Skip to Content
Tobacco Blues cover image

Tobacco Blues 1998

Recommended

Distributed by Filmakers Library, 124 East 40th street, New York, N.Y. 10016; 212-808-4980
Produced by Café Sisters Productions
Directed by Christine Fugate
VHS, color, 58 min.



High School - Adult
Health Sciences, Economics, Agriculture

Date Entered: 11/09/2018

Reviewed by Rebecca Adler, College of Staten Island, City University of New York

The not-so-new-anymore breed of documentary film that clocks in at just under an hour is clearly a made-for-television product whose topicality may or may not consign it to a limited lifetime. Greater longevity comes only from some more resonant content or aesthetic dimension. Tobacco Blues is clearly inspired by the adverse consequences to the individual small tobacco farmer of the ongoing efforts of the Food and Drug Administration, or FDA, to have tobacco labeled as a drug -- and therefore be able to regulate every aspect of its production and sales. But the film succeeds in having a life beyond its immediate newsworthiness by humanly acquainting us with four Kentucky tobacco farmers and their families, whose way of life going back many generations is threatened by the near universal assault on the "dirty weed" (as a centuries-old piece of doggerel has it).
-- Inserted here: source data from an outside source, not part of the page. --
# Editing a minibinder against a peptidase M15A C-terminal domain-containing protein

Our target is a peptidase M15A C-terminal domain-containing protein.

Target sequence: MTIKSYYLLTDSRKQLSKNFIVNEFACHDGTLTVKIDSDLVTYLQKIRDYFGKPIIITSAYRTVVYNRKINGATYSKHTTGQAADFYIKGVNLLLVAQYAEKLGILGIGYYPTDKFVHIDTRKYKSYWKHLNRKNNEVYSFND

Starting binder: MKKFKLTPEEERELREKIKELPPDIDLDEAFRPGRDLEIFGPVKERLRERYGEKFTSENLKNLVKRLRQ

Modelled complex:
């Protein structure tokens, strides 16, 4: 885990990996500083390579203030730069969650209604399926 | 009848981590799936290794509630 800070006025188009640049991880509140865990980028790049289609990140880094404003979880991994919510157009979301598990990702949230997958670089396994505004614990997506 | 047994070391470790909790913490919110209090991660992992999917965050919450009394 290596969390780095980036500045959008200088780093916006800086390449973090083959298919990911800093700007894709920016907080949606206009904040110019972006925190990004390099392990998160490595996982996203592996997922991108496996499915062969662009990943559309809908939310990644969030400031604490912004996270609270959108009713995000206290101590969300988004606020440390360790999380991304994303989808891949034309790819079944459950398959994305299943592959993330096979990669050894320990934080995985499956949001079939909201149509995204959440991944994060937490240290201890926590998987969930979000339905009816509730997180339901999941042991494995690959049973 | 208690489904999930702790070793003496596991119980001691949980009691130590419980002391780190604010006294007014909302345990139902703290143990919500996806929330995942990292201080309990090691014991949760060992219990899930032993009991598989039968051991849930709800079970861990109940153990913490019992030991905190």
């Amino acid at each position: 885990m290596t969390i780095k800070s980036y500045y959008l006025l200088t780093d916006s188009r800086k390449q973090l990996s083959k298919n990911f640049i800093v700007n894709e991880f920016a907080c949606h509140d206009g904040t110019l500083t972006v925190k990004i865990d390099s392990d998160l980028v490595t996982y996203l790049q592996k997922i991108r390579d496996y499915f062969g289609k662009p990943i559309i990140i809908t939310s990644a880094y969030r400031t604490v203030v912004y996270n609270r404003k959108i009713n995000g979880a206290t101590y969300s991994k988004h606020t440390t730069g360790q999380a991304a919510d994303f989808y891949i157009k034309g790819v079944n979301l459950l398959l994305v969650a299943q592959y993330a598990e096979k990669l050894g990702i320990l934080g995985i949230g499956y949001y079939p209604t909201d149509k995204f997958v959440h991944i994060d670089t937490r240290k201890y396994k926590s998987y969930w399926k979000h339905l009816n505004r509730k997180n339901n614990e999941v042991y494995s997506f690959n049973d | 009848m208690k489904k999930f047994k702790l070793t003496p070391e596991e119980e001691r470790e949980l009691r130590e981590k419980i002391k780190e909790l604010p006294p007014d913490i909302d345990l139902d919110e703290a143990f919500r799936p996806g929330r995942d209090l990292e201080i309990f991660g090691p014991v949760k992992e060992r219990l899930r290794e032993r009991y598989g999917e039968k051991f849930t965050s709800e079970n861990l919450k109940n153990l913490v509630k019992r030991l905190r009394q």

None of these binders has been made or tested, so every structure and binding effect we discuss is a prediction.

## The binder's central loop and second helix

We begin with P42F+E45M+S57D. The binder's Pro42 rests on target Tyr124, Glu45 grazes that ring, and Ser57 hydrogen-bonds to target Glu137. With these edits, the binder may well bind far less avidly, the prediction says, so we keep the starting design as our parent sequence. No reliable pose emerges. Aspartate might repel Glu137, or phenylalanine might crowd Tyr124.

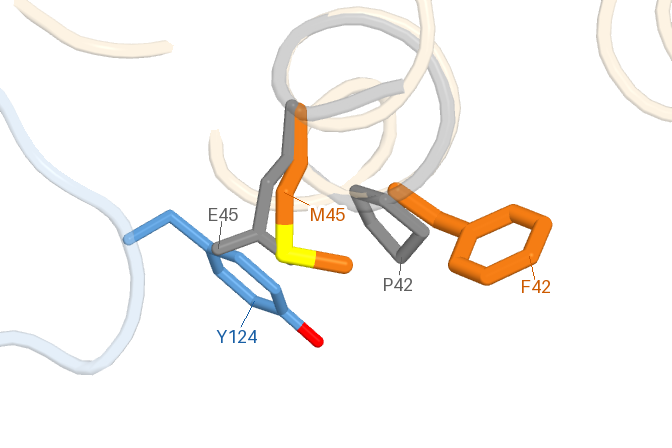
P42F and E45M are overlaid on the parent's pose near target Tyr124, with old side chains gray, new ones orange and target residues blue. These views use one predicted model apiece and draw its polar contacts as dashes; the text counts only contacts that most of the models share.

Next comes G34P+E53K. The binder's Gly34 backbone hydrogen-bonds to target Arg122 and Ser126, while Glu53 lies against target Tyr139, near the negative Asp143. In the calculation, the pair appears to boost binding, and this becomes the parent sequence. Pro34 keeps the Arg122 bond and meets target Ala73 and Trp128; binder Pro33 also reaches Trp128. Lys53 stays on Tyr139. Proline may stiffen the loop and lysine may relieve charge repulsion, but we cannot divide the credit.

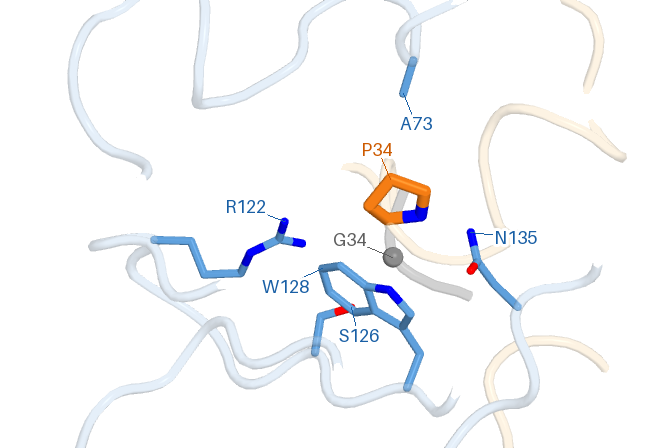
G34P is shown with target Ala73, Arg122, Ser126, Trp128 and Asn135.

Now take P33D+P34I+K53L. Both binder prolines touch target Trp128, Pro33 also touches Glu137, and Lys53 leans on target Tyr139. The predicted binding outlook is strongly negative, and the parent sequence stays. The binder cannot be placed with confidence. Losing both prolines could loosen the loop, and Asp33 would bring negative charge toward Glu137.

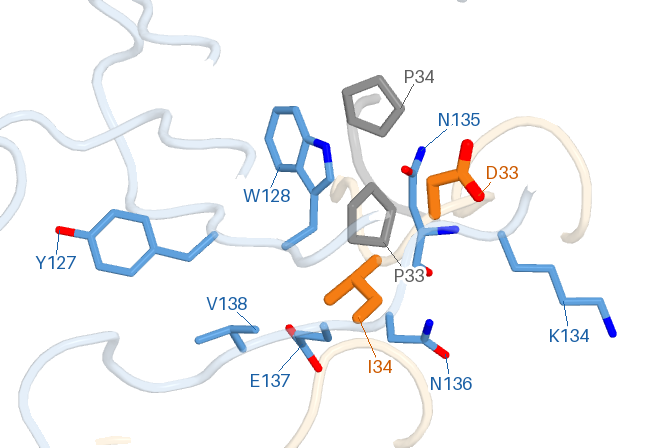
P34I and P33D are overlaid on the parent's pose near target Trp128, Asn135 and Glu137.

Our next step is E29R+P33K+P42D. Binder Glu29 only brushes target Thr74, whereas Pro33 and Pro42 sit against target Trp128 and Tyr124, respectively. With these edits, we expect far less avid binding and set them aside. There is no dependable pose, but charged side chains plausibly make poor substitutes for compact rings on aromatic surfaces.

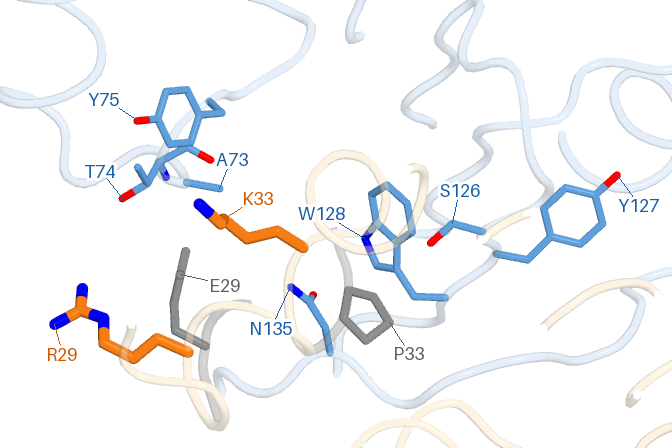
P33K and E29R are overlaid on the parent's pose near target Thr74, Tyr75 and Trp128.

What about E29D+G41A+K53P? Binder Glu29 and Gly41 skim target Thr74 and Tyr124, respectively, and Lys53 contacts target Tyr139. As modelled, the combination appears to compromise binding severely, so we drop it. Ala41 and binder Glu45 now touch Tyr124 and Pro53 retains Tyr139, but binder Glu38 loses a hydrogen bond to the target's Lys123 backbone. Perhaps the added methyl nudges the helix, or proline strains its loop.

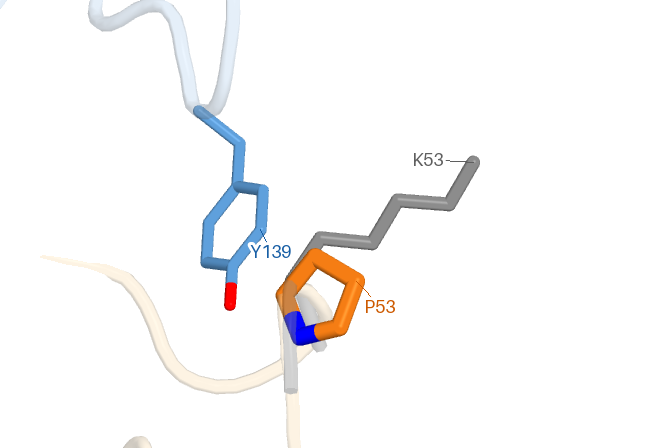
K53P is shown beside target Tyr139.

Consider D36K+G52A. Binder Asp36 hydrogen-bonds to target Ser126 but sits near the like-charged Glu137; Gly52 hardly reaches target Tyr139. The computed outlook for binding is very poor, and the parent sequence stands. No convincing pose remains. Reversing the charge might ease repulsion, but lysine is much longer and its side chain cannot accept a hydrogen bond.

The farmers appear here as victims caught in a crossfire of politics, health matters, and big business, with no one to look after their interests. Cultivating small parcels of land, hugely dependent on the large tobacco companies that buy their crops, the farmers, while aware that their product may be harmful, nonetheless find themselves trying to hold on to a way of life that seems tied to the earth itself. The film does not in any way try to soften the mendacities of the CEO's who for the longest time insisted that smoking engendered no ill effects whatsoever. Nonetheless, tradition passed on generation after generation dies hard, even as one of the farmers begins to experiment with a harvest of organic vegetables. But meeting these farmers and their families, and observing something of their cyclic routine (including the customary ululating of the tobacco auctioneer), makes us look at their world as one would look upon that of any endangered species, even a malignant one -- and our enduring sympathies, despite all, are enlisted. Recommended.